Whether or not you are following soccer’s World Cup this summer, a great book to dip into is Michael Bar-Eli’s Boost! How the Psychology of Sports Can Enhance your Performance in Management and Work. Multiple sides of Bar-Eli’s professional life come into play in the psychologist/professor/consultant’s first book for a general audience.

He combines both the business and organizational aspects of being Professor and Chair of the Business Administration Department of Ben-Gurion University of the Negev, in Beer-Sheva, Israel; and also the Nat Holman Chair in Sports Research, at the school’s Faculty of Business and Management.

Bar-Eli is a genial guide through mastering the psychological aspects of work, based on his own research, and that of his past and present students, colleagues and other academics. Although the focus is on how this research (and also his experience in the classroom and his role as a sports psychologist) can aid you in the workplace, that represents only part of the appeal of the book. He writes in a vibrant, lively style, and you can easily imagine having a beer or strong cups of coffee with him, as he relates stories about working with elite Israeli athletes in several different sports (basketball in particular), as well as the Israel Defense Forces/IDF, where he held such roles as chief psychologist of the Artillery Corps.

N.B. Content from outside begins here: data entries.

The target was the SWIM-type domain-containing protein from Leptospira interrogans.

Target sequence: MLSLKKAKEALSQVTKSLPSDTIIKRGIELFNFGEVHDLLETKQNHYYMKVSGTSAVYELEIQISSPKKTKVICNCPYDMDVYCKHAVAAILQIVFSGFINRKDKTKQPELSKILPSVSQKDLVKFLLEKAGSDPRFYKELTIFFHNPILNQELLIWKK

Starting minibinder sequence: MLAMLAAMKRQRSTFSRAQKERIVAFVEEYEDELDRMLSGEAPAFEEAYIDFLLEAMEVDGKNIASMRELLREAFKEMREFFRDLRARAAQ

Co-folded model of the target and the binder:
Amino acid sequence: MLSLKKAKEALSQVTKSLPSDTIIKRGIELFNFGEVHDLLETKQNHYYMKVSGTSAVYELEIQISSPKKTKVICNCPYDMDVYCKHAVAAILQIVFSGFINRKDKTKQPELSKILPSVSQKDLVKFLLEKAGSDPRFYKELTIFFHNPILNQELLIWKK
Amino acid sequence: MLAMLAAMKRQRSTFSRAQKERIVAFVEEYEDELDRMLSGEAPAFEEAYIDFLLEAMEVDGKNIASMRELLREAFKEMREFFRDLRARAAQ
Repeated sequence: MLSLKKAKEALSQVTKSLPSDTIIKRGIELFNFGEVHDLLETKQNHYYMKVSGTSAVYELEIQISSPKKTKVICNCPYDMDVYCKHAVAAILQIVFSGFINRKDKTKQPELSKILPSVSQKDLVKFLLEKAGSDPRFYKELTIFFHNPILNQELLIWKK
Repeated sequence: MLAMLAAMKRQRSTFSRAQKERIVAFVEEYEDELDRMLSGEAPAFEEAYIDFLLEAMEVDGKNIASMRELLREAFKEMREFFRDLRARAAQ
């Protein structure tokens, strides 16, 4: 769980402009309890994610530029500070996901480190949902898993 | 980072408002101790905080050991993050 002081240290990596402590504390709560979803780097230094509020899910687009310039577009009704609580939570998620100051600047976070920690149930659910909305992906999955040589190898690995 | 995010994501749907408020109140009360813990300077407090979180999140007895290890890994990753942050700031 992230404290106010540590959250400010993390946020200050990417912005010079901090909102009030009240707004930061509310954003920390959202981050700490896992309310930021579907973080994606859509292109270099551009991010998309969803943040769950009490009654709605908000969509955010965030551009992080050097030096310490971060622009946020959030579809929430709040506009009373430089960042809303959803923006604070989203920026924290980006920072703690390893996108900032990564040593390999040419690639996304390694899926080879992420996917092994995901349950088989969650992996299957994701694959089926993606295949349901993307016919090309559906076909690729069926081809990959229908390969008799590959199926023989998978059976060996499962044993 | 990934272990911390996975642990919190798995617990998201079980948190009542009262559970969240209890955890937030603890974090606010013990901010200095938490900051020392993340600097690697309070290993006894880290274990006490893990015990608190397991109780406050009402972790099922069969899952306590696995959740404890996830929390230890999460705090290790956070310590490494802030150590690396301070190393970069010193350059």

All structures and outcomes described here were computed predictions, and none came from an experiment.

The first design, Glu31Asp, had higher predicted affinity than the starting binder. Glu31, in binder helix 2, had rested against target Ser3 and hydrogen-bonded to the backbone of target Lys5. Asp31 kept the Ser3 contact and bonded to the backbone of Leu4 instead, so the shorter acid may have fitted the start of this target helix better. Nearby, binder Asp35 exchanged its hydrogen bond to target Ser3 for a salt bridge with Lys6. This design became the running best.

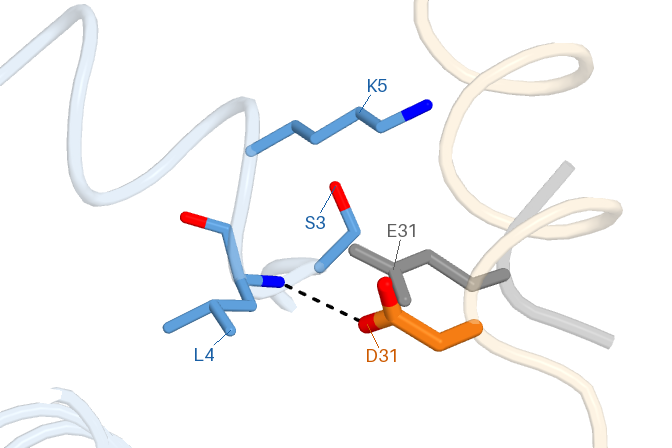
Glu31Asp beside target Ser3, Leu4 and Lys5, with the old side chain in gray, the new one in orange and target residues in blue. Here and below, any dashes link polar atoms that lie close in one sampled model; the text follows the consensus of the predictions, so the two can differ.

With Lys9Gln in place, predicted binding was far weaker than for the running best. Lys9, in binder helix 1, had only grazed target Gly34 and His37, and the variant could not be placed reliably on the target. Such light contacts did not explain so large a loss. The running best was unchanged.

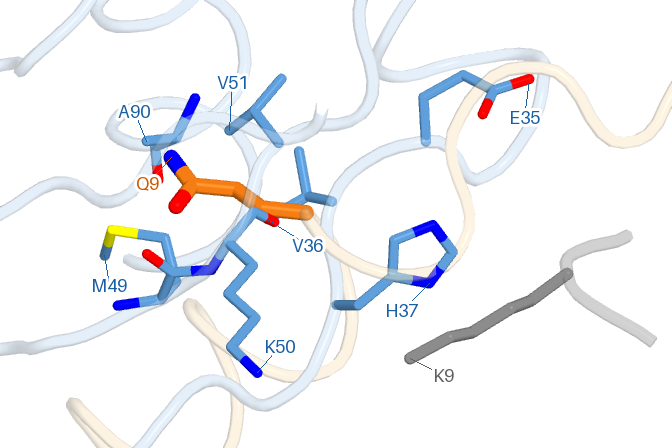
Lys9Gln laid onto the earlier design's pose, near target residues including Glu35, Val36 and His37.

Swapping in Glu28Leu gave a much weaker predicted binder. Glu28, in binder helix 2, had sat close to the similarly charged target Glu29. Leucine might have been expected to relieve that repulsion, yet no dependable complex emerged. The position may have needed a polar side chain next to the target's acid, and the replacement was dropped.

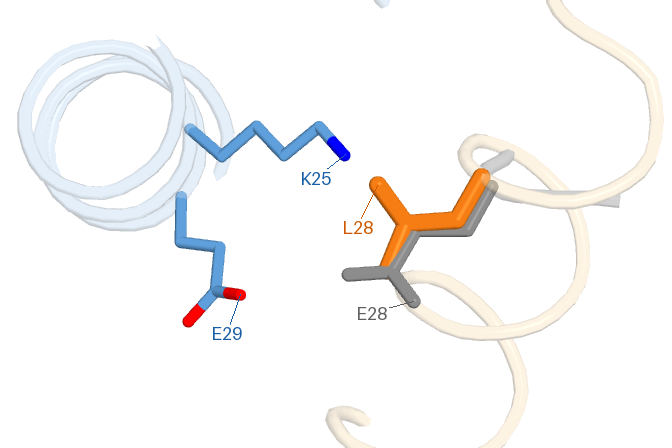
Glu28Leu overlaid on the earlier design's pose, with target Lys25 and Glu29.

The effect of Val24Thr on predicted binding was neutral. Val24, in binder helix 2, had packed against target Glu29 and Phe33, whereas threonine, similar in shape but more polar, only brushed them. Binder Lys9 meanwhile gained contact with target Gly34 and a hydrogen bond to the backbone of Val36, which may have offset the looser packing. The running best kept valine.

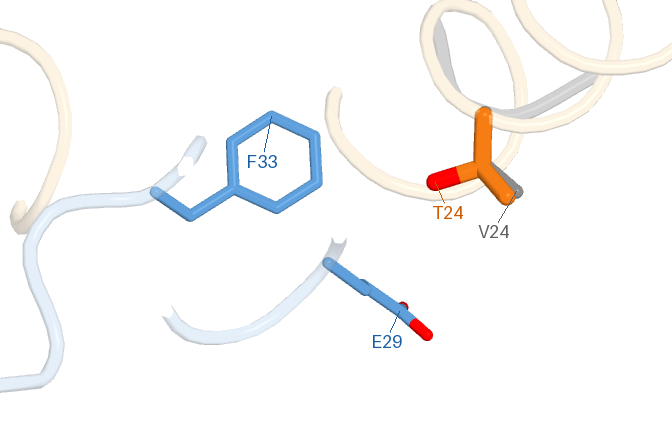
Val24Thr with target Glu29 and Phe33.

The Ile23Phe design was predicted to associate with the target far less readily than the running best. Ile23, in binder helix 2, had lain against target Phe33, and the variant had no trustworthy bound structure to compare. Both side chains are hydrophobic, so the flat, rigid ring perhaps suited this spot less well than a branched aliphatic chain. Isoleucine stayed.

His energy is all the more impressive given that he has been battling Parkinson’s disease in recent years, which he says is a major reason he decided to write this book. Periodically he writes about how he deals with the daily effects of the disease, managing it while aware that it will only get worse. Along with his various exercises, one of Bar-Eli’s strategies is goal setting, which is a major theme of the book. As he writes after relating a personal anecdote about his IDF basic training in 1971, “Simply put, human performance isn’t always about strength or ability – sometimes all that is necessary is the motivation to reach a clearly defined goal.”

Each chapter ends with a summary, as well as bullet points of “daily practices” as an individual, or as a leader. For instance, in one of the chapters on mental preparation, he advises individuals to “develop a routine that utilizes vivid, controlled visualization techniques every day.” For leaders: “Whether using an internal or external perspective, make sure the events, actions, and successes you visualize have a positive focus.”

Although these practices are aimed at people in the organizational world, my sense is that athletes will find a considerable amount of useful information, given the many sports stories, anecdotes, and personal reflections; in addition to the academic research. Bar-Eli became known to a wider audience when The New York Times Magazine chose a 2007 research article written by him and several coauthors, “Action bias among elite soccer goalkeepers: The case of penalty kicks,” in the Journal of Economic Psychology, as one of the most innovative research breakthroughs of 2008. In the book’s introduction, he relates that he realized the findings on penalty kicks and other sports-related research he had been conducting for years had broader implications, and were “truly about human performance overall.” Bar-Eli has also written about some of these themes in a recent series of blog posts for Psychology Today.

A major takeaway of the book is that sometimes you have to act quickly, sometimes more slowly, and sometimes not at all. Developing the inner wisdom to distinguish the difference is a life’s work. Bar-Eli’s life has helped illuminate it for his readers, inside and outside the worlds of sports, business and organizations.